Те, кто инициировал или поощрял расправу с «жидами», «студентами», «пропагандистами», не понимали, что на этом народные массы не остановятся. Но и те, кто подбивал крестьян на «экспроприацию» дворянских усадеб или готовил «восстание масс», тоже не понимали, что усадьбами дело не ограничится. Панический страх перед любым неконтролируемым движением толпы, который привел к трагедии 9 января, у многих сменился к концу года легкомысленной надеждой на то, что стихию насилия удастся направить в нужную сторону.
Но мы отвлеклись, забежали вперед. Пока у нас в книге лето. Лето 1905 года.
Петров уехал из Лондона прежде, чем переговоры его патрона с теми, кто, по его словам, предлагал «не деньги, а оружие», закончились. К моменту возвращения Гапона в Женеву переговоры эти были в принципе завершены.

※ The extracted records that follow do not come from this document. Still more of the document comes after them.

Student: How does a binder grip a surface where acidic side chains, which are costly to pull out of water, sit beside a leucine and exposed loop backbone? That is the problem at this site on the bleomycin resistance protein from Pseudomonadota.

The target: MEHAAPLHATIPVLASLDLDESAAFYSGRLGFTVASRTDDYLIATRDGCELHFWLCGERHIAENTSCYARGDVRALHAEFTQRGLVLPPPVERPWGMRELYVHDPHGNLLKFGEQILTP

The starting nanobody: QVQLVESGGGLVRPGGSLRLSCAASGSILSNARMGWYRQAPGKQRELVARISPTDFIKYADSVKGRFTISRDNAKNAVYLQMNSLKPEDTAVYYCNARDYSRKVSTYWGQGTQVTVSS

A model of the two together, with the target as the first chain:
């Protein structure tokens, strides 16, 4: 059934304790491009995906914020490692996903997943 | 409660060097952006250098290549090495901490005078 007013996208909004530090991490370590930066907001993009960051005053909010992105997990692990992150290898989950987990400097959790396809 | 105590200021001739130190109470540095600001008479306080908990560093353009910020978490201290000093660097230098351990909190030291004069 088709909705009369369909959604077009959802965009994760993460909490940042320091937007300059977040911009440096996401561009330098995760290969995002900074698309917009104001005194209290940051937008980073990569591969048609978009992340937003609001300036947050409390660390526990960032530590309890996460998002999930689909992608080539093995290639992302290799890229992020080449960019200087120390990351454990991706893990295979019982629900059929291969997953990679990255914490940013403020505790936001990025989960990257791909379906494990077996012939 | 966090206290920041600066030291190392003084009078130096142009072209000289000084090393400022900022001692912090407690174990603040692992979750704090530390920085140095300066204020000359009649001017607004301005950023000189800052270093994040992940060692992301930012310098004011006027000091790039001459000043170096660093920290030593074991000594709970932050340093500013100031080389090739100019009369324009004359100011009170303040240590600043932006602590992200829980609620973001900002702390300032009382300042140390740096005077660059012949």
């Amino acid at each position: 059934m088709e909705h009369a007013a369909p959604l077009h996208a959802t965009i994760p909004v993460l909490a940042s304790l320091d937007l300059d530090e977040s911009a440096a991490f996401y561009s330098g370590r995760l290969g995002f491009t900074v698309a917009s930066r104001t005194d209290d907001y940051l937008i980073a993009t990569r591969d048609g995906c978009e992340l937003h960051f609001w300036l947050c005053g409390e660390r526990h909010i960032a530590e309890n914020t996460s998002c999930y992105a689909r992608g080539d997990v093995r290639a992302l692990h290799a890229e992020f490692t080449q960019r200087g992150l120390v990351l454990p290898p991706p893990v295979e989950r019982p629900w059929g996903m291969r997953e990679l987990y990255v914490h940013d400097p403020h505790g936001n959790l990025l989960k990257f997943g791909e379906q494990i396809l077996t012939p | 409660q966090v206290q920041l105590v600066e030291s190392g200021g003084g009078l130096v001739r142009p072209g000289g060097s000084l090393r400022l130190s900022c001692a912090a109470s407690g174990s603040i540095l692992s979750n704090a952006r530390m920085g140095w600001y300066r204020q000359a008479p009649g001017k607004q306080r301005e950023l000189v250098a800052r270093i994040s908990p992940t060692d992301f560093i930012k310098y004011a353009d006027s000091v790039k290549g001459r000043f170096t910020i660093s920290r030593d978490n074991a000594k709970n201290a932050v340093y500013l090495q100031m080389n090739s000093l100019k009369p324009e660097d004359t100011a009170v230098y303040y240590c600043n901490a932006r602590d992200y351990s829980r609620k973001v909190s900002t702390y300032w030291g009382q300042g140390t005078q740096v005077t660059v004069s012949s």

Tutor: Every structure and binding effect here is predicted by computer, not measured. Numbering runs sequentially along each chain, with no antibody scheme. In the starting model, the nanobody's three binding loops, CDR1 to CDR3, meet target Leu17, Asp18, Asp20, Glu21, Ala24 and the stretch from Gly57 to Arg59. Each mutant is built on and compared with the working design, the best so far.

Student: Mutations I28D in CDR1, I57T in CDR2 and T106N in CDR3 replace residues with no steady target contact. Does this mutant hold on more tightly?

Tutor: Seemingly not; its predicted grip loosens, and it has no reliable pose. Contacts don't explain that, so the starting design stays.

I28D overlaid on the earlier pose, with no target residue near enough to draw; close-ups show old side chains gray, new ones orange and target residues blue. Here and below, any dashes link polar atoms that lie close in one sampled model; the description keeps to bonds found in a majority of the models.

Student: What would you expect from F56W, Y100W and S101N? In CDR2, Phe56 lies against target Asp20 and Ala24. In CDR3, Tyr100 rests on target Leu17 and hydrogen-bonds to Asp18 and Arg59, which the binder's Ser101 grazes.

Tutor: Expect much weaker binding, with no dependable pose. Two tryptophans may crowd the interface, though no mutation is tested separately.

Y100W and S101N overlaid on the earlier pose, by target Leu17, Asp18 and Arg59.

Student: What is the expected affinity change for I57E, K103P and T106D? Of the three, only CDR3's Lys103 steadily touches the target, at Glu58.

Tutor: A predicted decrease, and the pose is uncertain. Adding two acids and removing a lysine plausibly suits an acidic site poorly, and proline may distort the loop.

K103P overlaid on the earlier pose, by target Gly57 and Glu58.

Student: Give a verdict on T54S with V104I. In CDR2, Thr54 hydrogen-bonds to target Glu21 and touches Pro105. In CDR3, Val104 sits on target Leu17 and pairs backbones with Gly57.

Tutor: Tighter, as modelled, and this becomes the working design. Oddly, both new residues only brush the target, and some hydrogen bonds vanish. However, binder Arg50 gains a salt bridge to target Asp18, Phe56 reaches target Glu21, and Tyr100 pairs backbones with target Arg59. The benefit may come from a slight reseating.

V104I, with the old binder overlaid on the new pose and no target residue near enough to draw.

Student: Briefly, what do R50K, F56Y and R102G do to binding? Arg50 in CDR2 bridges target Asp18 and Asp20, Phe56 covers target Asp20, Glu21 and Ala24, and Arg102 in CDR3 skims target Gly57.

Непосредственно Гапон имел дело прежде всего с Циллиакусом (Соковым, как звали его русские) — очень высоким, плотным, румяным, живым, сочным, общительным пятидесятилетним человеком, «авантюристом высшей марки», объездившим чуть ли не весь мир, долго жившим, между прочим, и в Японии. Ему, как и в марте, перед конференцией, легко удалось убедить Гапона, что источник средств (или — в данном случае — оружейных стволов) — международная (в основном американская) демократическая общественность, восхищенная петербургским рабочим классом и его вождем.
О том, кто на самом деле стоял за этими деньгами, многие догадывались, а кое-кто знал наверняка. В числе последних была и русская полиция. Азеф уже в марте докладывал своему начальству, что Циллиакус «находится в сношении с японским посольством в Лондоне».

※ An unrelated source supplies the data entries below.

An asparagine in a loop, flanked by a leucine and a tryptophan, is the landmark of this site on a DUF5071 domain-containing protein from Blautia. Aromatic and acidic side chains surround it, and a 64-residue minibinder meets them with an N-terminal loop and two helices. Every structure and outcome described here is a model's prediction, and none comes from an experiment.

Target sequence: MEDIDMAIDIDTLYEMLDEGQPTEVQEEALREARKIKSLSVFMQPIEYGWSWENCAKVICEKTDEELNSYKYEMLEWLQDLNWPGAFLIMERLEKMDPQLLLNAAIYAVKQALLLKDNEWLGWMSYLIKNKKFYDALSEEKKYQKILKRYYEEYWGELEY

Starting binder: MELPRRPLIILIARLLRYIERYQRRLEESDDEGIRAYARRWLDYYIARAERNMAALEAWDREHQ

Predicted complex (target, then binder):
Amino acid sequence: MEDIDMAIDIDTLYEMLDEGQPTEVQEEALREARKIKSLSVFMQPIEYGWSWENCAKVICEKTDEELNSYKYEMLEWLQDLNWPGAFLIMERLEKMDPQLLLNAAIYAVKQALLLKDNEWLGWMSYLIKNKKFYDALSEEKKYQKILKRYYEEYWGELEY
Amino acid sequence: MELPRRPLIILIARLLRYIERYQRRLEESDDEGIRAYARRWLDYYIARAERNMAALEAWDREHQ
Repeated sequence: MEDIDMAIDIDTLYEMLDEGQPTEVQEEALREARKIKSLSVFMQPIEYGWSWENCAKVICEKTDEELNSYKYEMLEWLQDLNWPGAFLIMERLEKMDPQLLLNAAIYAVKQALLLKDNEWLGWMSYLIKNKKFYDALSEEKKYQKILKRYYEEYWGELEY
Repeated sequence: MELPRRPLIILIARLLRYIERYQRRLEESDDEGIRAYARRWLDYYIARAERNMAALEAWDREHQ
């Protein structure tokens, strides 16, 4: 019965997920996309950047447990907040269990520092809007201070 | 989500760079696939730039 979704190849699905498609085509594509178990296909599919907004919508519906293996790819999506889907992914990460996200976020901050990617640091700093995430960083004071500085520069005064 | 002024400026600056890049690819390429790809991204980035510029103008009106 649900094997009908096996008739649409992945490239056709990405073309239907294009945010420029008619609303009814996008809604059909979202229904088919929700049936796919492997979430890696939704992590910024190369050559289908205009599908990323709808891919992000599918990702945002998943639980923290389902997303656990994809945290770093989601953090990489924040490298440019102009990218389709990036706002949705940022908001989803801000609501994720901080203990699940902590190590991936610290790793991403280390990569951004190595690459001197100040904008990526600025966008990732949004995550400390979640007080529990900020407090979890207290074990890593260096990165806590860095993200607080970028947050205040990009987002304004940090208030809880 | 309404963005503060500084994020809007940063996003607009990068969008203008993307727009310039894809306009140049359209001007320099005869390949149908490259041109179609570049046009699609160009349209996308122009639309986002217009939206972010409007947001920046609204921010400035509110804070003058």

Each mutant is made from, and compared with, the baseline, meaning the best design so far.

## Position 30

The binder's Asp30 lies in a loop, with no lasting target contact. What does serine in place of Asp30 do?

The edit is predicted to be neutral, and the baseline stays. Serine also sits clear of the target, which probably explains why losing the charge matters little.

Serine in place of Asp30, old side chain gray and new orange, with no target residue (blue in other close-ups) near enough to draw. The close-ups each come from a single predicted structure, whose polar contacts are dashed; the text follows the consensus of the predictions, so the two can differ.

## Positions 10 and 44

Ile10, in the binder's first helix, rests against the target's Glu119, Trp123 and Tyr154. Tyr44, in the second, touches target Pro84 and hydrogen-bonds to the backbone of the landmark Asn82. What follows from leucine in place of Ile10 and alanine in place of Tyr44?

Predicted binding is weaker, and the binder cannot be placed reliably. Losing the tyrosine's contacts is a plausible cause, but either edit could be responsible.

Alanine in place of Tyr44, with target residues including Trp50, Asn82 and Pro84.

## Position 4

27–28 мая (нового стиля) 1905 года под Цусимой решилась участь эскадры Рожественского, о которой гадали в Петербурге в декабре. В общем-то теперь Япония войну могла выиграть и без тайных диверсий. Но деньги после полупобеды у Мукдена уже были выделены, и Акаси во что бы то ни стало старался их, будущим советским языком говоря, «освоить».
Предполагалось, что основную роль в проекте должны были играть именно те силы, которые участвовали в Женевской конференции. То есть в первую очередь эсеры. Совещания, посвященные закупке оружия, проходили в Лондоне на квартире Николая Чайковского, при участии Волховского и — само собой! — Азефа.

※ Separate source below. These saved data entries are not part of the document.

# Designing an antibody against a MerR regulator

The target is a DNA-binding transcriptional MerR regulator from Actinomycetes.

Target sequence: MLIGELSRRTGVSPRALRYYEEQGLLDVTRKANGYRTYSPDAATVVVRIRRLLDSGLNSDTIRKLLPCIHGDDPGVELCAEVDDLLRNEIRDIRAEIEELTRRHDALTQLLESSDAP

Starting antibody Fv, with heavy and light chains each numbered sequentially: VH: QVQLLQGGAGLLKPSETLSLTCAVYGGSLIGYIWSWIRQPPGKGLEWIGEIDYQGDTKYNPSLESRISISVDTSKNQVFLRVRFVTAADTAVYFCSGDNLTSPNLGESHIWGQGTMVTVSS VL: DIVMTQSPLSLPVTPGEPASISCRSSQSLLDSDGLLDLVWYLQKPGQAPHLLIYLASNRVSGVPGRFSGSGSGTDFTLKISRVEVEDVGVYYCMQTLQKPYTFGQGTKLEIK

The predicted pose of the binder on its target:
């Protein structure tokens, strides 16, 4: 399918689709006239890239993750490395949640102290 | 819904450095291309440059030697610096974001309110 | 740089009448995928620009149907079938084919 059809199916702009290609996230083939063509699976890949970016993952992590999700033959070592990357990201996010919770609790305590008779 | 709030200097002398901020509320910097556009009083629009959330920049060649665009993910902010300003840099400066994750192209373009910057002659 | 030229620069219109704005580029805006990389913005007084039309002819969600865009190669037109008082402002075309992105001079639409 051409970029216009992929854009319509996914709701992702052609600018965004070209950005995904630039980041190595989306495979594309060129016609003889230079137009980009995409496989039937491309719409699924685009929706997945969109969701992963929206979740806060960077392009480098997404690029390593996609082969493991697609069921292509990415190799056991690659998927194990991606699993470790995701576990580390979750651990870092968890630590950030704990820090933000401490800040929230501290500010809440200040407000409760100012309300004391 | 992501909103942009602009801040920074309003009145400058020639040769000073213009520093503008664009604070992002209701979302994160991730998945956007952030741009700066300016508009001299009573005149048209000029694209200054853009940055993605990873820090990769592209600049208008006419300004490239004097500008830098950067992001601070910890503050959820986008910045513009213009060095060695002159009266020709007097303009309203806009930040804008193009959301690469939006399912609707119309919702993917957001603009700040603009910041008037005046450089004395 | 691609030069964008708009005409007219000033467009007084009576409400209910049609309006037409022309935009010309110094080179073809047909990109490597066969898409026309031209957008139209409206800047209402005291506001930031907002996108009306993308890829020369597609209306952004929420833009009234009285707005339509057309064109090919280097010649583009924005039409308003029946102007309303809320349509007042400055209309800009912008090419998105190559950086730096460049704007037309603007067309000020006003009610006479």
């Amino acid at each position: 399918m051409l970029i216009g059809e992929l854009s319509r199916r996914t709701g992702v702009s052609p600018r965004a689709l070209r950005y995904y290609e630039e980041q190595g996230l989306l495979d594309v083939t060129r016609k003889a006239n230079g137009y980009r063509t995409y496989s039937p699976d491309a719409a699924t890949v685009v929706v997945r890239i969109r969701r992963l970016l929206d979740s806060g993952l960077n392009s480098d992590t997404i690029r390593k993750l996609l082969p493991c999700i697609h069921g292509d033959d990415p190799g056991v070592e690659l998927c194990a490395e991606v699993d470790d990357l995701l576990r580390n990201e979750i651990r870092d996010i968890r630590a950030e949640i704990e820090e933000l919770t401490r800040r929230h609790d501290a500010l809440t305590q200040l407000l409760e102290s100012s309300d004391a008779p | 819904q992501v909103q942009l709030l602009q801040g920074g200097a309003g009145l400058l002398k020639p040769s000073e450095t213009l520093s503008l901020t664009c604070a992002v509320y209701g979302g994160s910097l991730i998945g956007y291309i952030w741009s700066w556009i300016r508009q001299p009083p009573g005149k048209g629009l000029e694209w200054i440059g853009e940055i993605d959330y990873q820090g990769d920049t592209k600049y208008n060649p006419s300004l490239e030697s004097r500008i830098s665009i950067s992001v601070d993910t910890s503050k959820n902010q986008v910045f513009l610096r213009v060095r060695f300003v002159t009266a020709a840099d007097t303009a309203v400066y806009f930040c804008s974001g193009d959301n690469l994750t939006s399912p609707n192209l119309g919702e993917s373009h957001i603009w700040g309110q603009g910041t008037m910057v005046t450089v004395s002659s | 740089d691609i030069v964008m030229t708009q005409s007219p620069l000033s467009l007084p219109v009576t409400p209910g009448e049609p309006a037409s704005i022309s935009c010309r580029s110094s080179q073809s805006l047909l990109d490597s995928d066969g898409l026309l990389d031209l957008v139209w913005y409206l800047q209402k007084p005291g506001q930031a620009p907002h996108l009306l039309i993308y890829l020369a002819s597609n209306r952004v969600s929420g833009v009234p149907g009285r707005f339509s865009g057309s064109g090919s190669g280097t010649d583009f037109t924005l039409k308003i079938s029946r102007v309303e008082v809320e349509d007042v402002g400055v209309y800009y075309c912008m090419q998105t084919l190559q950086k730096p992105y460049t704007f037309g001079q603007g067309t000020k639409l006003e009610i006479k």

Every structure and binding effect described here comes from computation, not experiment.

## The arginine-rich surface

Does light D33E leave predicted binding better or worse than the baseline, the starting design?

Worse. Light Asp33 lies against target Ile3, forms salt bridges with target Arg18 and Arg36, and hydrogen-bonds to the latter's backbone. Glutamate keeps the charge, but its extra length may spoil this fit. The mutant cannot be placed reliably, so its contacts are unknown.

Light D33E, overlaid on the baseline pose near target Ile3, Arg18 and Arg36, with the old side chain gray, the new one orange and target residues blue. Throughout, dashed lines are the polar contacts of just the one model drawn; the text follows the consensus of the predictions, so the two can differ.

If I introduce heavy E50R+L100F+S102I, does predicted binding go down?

Но какова была роль Гапона, зачем эсеры, еще недавно обижавшие его нежеланием посвятить его в свои конспиративные планы, так охотно вовлекли его в важнейший проект? Очень просто. Для восстания требуется «пехота». Реальные силы партий в России явно недостаточны. Сторонники эсеров были «рассеяны по градам и весям огромной империи». А у Гапона — репутация человека, выведшего на улицы столицы 150 тысяч человек. Не важно, что они разбежались при первых залпах. Не важно, что никакого «Собрания» больше не было. Был зато Российский рабочий союз, а что пока он существовал только на бумаге — об этом мало кто догадывался.
То есть Азеф, который и предложил своим товарищам привлечь Гапона, — он-то, может быть, и догадывался. Но у Азефа были свои соображения, о которых — ниже.